There are growing concerns about dolutegravir (DTG)-related neuropsychiatric adverse events and about differences in the characteristics of people living with HIV infection (PLWH) potentially associated with higher risks of said side effects. Several studies have shown that DTG was stopped more frequently among women, older PLWH, and PLWH who initiated abacavir (ABC) at the same time. This study aimed to clarify the factors affecting the pharmacokinetics (PKs) of DTG in a real-life cohort of PLWH using a population PK approach.

METHODS

The model-building strategy was based on a previously published model developed from premarketing trials (1-compartment model with first-order absorption and a lag time). Sparse therapeutic drug monitoring data were obtained from a real-life cohort of 279 PLWH, and population PK analysis was performed using Monolix software. A stepwise covariate model-building strategy was used to evaluate any relevant effects of age, body weight, gender, total bilirubin, smoking status, formulations of DTG, morning versus evening dosing, backbone therapy, and other comedications including CYP/UGT inducers/inhibitors.

RESULTS

For a typical 70-kg PLWH, the apparent clearance (CL/F) and apparent volume of distribution (V/F) were 0.748 L/h and 14.6 L, respectively. Of the demographic factors evaluated, body weight was a significant covariate for CL/F and for V/F. Smokers had a 17% higher CL/F relative to nonsmokers. Both strong enzyme inhibitors (eg, atazanavir) and inducers (eg, rifampicin) had marked effects on DTG exposure, with potential clinical implications.

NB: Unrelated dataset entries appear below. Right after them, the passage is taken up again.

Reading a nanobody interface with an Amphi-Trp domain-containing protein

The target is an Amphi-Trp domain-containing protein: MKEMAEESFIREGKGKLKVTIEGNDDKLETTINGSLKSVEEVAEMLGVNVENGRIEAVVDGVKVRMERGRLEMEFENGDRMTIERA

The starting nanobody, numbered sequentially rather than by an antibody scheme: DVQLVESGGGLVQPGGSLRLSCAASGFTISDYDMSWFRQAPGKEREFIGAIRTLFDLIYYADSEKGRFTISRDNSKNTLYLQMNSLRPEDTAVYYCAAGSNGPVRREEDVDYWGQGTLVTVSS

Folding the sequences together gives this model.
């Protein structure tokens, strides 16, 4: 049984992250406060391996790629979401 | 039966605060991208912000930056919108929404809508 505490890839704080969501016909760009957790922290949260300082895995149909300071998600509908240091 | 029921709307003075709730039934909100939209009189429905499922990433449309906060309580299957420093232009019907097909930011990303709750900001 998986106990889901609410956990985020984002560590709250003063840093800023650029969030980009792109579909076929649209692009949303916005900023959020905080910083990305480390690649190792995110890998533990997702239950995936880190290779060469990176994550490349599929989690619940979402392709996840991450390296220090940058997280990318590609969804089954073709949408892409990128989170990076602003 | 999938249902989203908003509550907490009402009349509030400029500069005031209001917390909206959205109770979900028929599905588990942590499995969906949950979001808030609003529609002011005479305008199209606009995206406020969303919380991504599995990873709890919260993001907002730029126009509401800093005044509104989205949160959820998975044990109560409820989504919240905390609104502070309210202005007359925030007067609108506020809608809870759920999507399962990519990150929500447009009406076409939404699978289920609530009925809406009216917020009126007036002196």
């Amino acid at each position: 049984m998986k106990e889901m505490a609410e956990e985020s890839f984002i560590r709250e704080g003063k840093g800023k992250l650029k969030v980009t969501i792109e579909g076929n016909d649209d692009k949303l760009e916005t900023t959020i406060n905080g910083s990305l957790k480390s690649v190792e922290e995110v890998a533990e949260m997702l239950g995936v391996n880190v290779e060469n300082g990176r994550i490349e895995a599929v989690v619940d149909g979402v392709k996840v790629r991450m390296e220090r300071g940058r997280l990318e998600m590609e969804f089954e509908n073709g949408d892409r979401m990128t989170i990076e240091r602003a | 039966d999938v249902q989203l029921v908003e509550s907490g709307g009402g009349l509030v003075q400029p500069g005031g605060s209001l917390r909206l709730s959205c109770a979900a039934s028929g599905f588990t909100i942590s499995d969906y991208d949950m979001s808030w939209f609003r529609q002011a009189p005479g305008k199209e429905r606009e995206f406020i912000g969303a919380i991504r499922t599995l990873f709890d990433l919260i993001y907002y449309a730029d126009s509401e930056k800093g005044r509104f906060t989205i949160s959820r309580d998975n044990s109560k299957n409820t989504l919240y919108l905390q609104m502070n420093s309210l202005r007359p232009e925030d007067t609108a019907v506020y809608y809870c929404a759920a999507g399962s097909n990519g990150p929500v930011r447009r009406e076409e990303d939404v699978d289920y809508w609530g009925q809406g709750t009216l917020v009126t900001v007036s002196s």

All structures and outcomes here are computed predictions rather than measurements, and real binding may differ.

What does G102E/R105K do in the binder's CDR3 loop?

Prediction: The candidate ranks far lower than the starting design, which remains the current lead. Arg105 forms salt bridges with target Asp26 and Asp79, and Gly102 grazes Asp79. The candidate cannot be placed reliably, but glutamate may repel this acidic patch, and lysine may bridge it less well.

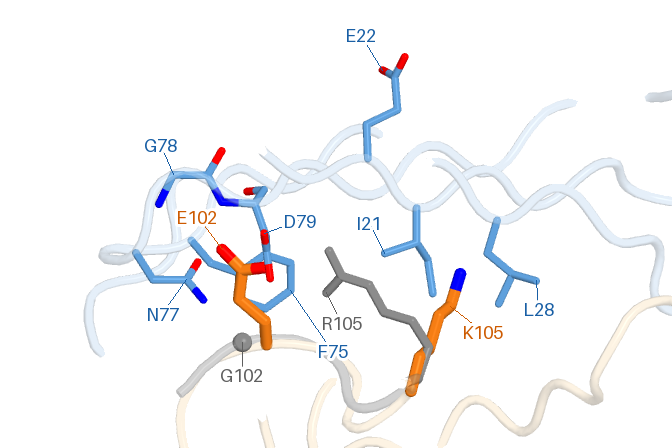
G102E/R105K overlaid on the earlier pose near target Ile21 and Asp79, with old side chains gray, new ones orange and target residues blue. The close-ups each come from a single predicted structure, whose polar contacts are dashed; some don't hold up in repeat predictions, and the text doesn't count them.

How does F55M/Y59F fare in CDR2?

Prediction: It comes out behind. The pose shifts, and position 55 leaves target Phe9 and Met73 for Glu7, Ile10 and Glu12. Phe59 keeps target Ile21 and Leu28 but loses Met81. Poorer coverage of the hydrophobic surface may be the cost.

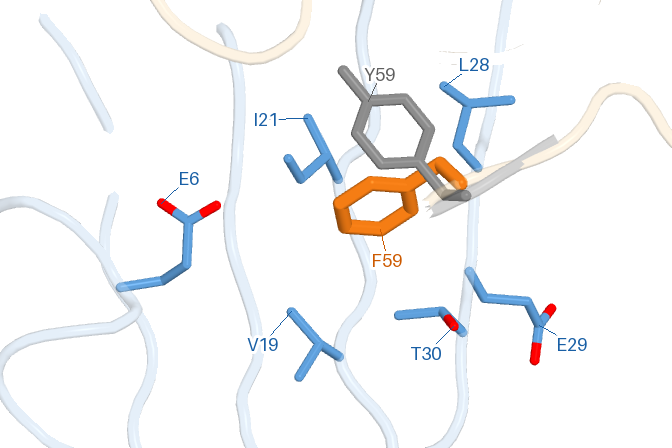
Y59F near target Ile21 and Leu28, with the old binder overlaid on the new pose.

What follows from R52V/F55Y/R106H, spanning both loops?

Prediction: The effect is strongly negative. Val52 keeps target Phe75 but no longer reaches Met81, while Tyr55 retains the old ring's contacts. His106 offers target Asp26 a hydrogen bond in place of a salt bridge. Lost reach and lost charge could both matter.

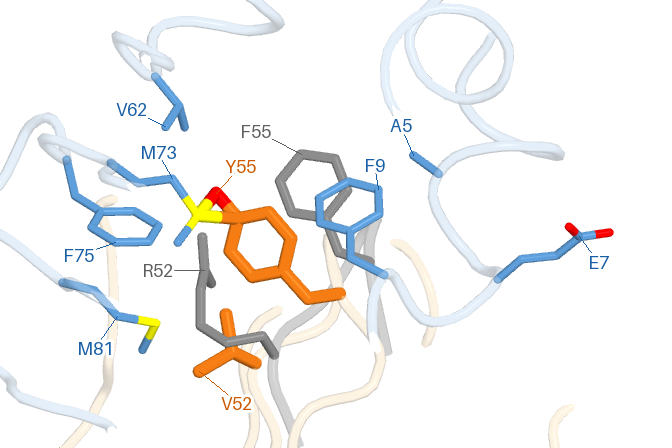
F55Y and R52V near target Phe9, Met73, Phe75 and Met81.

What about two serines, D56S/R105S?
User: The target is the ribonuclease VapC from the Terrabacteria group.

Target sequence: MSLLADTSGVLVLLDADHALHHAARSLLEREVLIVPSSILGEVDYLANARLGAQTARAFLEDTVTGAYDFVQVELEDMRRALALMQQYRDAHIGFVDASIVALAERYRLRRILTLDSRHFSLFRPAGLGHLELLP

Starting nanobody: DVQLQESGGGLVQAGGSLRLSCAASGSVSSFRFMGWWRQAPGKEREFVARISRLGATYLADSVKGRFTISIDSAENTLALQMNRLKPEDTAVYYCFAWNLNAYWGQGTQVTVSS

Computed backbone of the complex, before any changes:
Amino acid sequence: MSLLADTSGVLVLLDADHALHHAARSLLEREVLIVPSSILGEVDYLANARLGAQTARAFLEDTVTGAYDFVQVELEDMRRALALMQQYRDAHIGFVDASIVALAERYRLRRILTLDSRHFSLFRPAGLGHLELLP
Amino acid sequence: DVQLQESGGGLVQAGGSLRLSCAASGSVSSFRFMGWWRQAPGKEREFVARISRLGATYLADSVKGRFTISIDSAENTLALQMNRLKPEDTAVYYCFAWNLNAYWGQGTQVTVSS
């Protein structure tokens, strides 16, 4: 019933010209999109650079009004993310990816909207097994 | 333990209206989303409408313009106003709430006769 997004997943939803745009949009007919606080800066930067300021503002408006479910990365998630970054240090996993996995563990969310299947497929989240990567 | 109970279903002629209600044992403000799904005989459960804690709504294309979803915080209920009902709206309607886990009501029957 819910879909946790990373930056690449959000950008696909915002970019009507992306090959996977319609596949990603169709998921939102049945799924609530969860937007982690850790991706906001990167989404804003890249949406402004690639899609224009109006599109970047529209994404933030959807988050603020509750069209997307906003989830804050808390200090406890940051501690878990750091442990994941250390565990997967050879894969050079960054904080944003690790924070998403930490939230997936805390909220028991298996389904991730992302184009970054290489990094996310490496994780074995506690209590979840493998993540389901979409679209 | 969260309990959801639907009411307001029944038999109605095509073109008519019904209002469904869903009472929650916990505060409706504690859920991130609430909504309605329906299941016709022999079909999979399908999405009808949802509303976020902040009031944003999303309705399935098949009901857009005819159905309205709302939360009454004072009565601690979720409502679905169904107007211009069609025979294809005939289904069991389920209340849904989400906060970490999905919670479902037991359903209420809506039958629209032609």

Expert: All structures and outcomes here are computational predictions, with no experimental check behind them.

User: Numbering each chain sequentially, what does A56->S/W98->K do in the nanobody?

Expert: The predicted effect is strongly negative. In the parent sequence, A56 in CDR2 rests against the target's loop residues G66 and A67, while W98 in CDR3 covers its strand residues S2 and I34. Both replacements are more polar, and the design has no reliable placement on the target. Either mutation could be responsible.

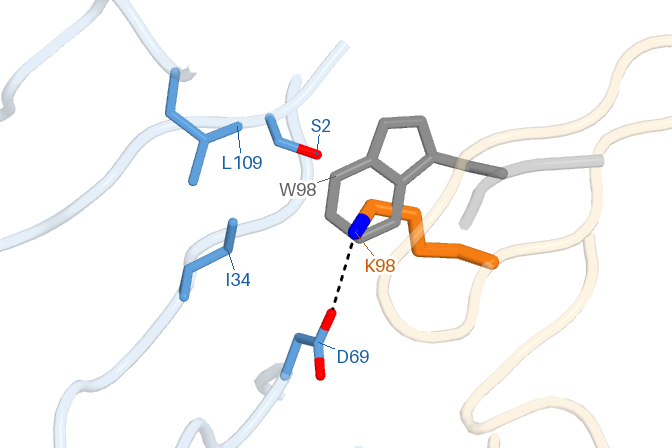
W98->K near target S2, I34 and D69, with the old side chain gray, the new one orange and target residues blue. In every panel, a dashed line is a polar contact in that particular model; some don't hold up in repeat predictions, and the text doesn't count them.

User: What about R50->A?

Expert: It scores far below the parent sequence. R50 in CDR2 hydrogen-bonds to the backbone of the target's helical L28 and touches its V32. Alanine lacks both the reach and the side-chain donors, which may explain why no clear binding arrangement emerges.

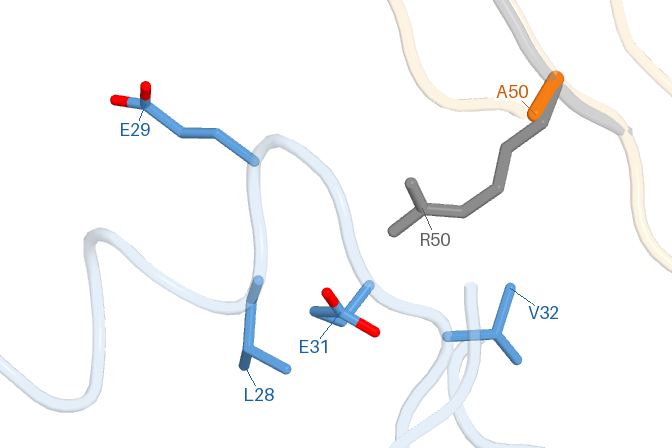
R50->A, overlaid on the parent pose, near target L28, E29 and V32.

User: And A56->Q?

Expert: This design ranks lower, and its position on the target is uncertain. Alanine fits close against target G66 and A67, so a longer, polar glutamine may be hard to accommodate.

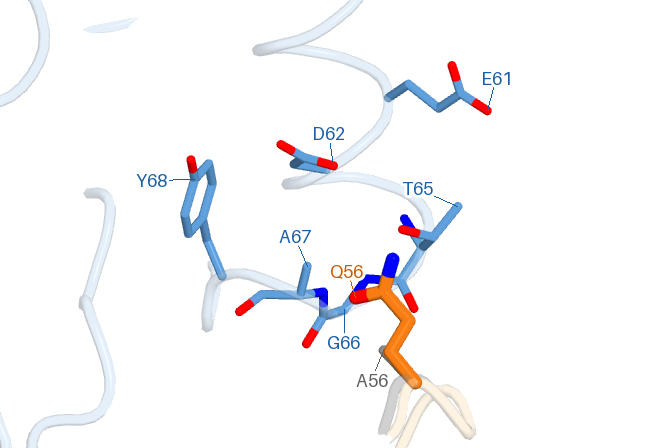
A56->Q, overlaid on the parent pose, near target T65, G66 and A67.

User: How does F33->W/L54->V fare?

Ritonavir-boosted darunavir was found to moderately increase clearance of DTG by 23%. No significant effect of ABC-based backbone therapy was observed on the PK parameters of DTG.

CONCLUSIONS

Our results did not support the hypothesis that ABC, by competing with the DTG metabolic pathway, may significantly increase DTG exposure leading to potential drug toxicity.